On the rabbi's cue, I slipped the paper out of my siddur, and my husband and I approached the podium. Friends, family, and miscellaneous congregants watched expectantly as I unfolded the paper. I looked down, ready to read the speech on which I'd worked so hard.
Unfortunately, I found myself staring not at my speech, but at series of poems for a candle lighting ceremony at the reception. I looked up and the audience. Down at the paper. Nope, still not the speech. For a split second I considered just reading the little poems my daughter had penned:
You take us during the summer,
Which is never a bummer.
Right. There was no way I was pulling that off. In one fell swoop I had demonstrated that my daughter was not only a daughter of the commandments, she was also the daughter of a doofus.
I hope today you’ll boogie and jive.
Grandma and Grandpa, come light candle number five.
"This," I announced, holding the paper up for inspection, "Is not my speech. It's poems for the candle lighting. Looks like I'm winging it." And I did.
After the ceremony, some guests asked about it, and when I said the one I'd written was better, they said, "Blog it!" So here it is. It's not the best speech ever written, and it slightly exceeded the one double-spaced page rule, but it's honest, heartfelt, and still folded up in my purse.
Thank you so much for being here to share this special day. You all know that we are extremely proud of Hannah and her accomplishments, and I've been asked to keep this short, so today, as our beautiful daughter becomes a bat mitzvah and takes her place in the Jewish community, I’d like to go ahead and publicly admit that Hannah’s first “real” foods were chocolate and whipped cream.

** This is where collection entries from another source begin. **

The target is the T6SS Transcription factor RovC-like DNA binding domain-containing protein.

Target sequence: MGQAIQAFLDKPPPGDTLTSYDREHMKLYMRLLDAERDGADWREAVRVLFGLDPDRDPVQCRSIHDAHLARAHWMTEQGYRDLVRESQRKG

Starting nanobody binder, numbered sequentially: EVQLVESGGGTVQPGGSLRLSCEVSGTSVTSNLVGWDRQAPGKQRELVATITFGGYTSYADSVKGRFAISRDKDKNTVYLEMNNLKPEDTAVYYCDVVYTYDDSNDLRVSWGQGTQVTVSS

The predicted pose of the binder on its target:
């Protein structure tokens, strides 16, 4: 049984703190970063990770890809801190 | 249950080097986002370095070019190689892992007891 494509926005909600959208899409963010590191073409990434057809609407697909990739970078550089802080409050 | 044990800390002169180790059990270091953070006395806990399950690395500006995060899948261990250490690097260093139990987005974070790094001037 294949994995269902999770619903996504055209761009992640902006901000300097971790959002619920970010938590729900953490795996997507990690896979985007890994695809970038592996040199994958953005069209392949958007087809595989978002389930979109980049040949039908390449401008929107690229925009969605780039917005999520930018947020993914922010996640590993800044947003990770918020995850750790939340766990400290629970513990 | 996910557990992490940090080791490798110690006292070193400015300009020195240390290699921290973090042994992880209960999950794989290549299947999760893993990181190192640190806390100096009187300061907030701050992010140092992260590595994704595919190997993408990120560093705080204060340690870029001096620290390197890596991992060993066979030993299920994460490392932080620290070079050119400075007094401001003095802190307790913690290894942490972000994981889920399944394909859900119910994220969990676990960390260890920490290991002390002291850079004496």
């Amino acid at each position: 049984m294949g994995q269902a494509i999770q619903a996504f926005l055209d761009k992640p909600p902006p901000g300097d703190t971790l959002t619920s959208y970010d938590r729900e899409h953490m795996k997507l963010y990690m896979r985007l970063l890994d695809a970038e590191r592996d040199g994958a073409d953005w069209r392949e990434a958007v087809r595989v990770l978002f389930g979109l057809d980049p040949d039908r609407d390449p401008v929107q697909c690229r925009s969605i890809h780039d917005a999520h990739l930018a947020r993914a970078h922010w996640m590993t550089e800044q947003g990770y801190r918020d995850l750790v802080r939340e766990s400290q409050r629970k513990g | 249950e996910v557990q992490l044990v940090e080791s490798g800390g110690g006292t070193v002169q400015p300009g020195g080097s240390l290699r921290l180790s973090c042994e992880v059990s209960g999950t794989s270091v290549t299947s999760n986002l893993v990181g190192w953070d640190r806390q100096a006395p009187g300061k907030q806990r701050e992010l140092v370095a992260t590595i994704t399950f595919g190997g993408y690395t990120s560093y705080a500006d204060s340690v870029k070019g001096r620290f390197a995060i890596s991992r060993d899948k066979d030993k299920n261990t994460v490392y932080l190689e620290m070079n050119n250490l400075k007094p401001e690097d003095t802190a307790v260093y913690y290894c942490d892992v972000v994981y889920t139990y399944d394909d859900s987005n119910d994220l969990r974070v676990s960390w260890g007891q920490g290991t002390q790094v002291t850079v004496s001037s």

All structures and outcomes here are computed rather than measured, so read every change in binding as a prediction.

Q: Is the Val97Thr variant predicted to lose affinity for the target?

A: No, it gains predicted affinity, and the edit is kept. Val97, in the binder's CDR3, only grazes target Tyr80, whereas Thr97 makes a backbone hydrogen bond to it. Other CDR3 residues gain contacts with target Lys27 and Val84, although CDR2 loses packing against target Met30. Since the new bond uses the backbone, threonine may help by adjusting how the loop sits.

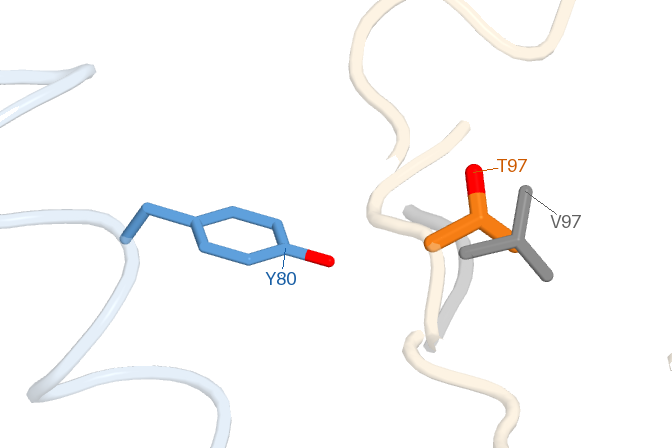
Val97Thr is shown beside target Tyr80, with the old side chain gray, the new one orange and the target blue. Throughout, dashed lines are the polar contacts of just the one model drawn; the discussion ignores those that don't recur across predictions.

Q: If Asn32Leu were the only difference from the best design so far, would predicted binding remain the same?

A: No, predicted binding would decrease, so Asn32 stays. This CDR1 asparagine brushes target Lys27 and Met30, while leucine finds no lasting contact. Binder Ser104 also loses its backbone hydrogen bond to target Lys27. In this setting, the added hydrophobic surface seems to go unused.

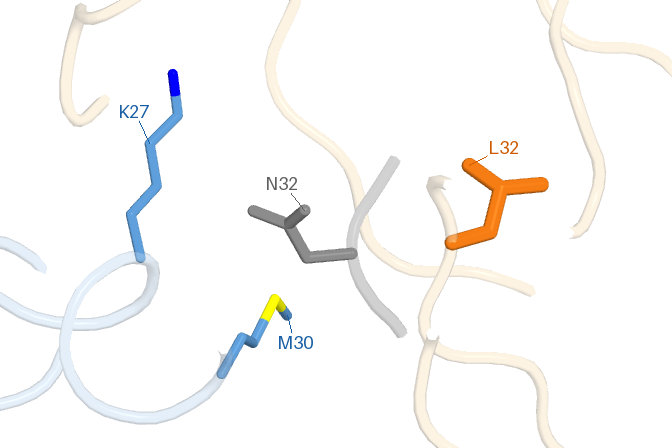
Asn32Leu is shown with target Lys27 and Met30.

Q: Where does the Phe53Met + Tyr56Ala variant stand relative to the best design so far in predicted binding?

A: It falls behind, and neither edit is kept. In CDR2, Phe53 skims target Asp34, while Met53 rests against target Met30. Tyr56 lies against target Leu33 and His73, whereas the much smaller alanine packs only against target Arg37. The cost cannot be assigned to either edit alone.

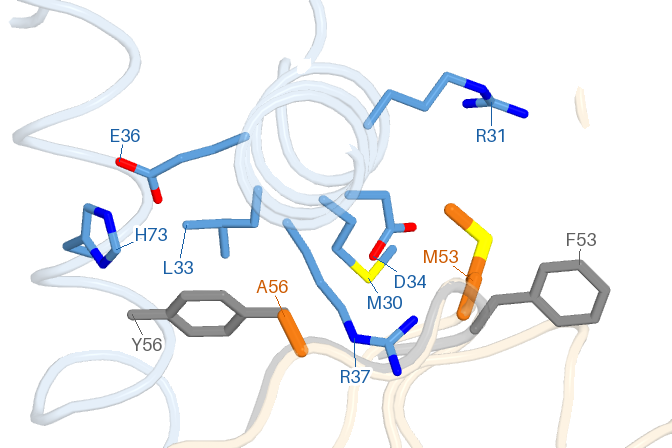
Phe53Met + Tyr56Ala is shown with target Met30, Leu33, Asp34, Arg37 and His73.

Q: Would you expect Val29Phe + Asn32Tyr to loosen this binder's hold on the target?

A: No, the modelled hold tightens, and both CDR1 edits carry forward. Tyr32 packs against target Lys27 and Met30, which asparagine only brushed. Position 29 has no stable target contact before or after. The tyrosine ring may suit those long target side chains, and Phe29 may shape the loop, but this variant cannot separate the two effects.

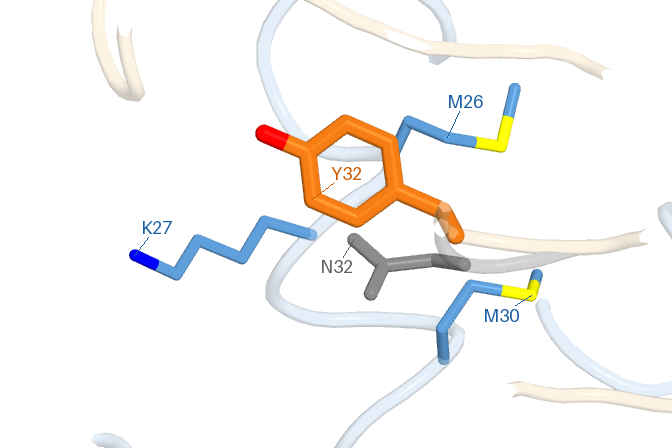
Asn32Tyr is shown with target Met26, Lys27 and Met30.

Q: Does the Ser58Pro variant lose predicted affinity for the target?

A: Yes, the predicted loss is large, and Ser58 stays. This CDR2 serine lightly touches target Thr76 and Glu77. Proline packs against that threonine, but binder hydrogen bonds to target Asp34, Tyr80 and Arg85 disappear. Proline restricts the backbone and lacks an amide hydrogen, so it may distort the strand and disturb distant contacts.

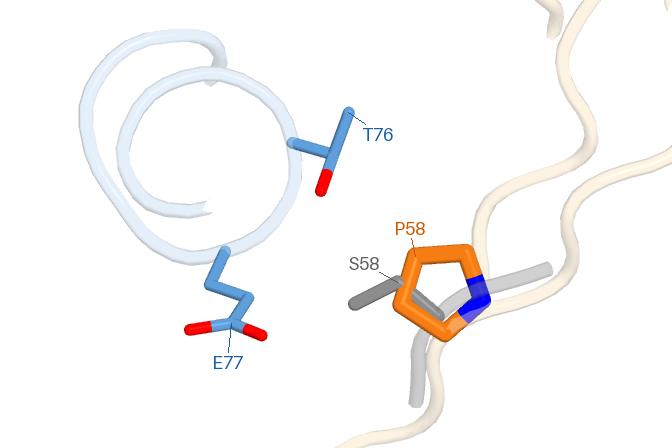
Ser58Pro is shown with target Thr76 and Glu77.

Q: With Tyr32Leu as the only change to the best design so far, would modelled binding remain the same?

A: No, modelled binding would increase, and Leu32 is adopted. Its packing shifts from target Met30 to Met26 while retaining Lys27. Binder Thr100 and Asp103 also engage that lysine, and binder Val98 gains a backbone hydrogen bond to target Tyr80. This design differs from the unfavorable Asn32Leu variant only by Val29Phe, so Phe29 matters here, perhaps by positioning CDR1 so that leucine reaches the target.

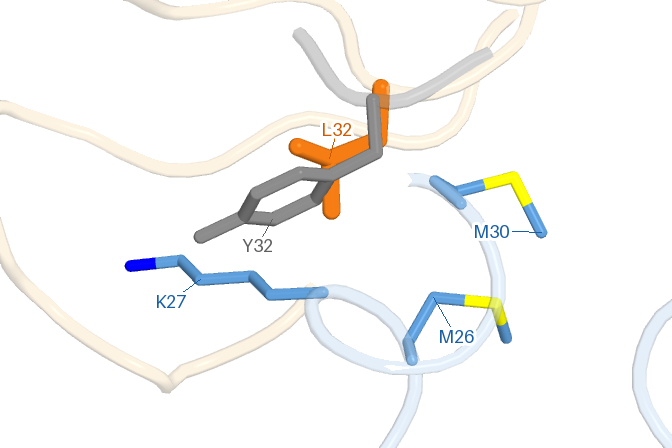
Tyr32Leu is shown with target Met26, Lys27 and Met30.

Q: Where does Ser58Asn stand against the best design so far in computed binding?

Yes. Chocolate and whipped cream. You won’t find that in any What to Expect book. No pediatrician will ever recommend these foods. I did not care.
Hannah, you insisted on being born early. We tried to convince you otherwise, but you, my already strong-willed child, insisted, so there you were over a month early. It should have been our first clue that we were in for a wild ride.
A couple of weeks later, Daddy and I found ourselves in the pediatric ward of the hospital asking questions like, “Could we lose her?” and receiving ambiguous answers. Clearly.... miraculously, we didn’t, but that scare pulled things into sharp focus.
Your illness showed us how tenuous life can be, and when they sent you home a week later, scrawny and hooked to monitors but breathing, eating and maintaining your body temperature--you know, things babies are supposed to do--we vowed to make your time with us count.
If you only had a limited time, I wondered, what must you experience?
Love, obviously. You've got to know love.
And chocolate. No child of mine would leave here without knowing the pleasure of chocolate. A little Hershey's syrup on my finger during one of your many middle-of-the-night feedings solved that problem easily.
And whipped cream. Good heavens! Whose existence would be complete without whipped cream? Not mine. And not yours, either, if I had anything to say about it. It's cream and sugar, I reasoned, and that taste of Redi-Whip by the glow of the refrigerator light didn't seem to hurt you one bit.
You loved them both, by the way.
Here we are, 13 years later, watching you read from the Torah. You’ve grown into a beautiful, sweet, and smart young lady who takes life’s challenges head on, who speaks her mind, and who pursues her interests. Daddy and I could not be prouder.
Our wish, as you become a bat mitzvah and leave childhood behind, is for you to seek and relish those things that remind you to celebrate the finite time you have on earth. Remember to keep working, striving, and learning, just as you’ve done to prepare for this special day. These things will get you far in this life, and you will have to move out eventually. No, seriously. But don’t forget to savor life, too.
We got you started with love, chocolate, and whipped cream. You’re ready to take it from here.
Thank you, everyone, for being here to celebrate with us. Shabbat shalom.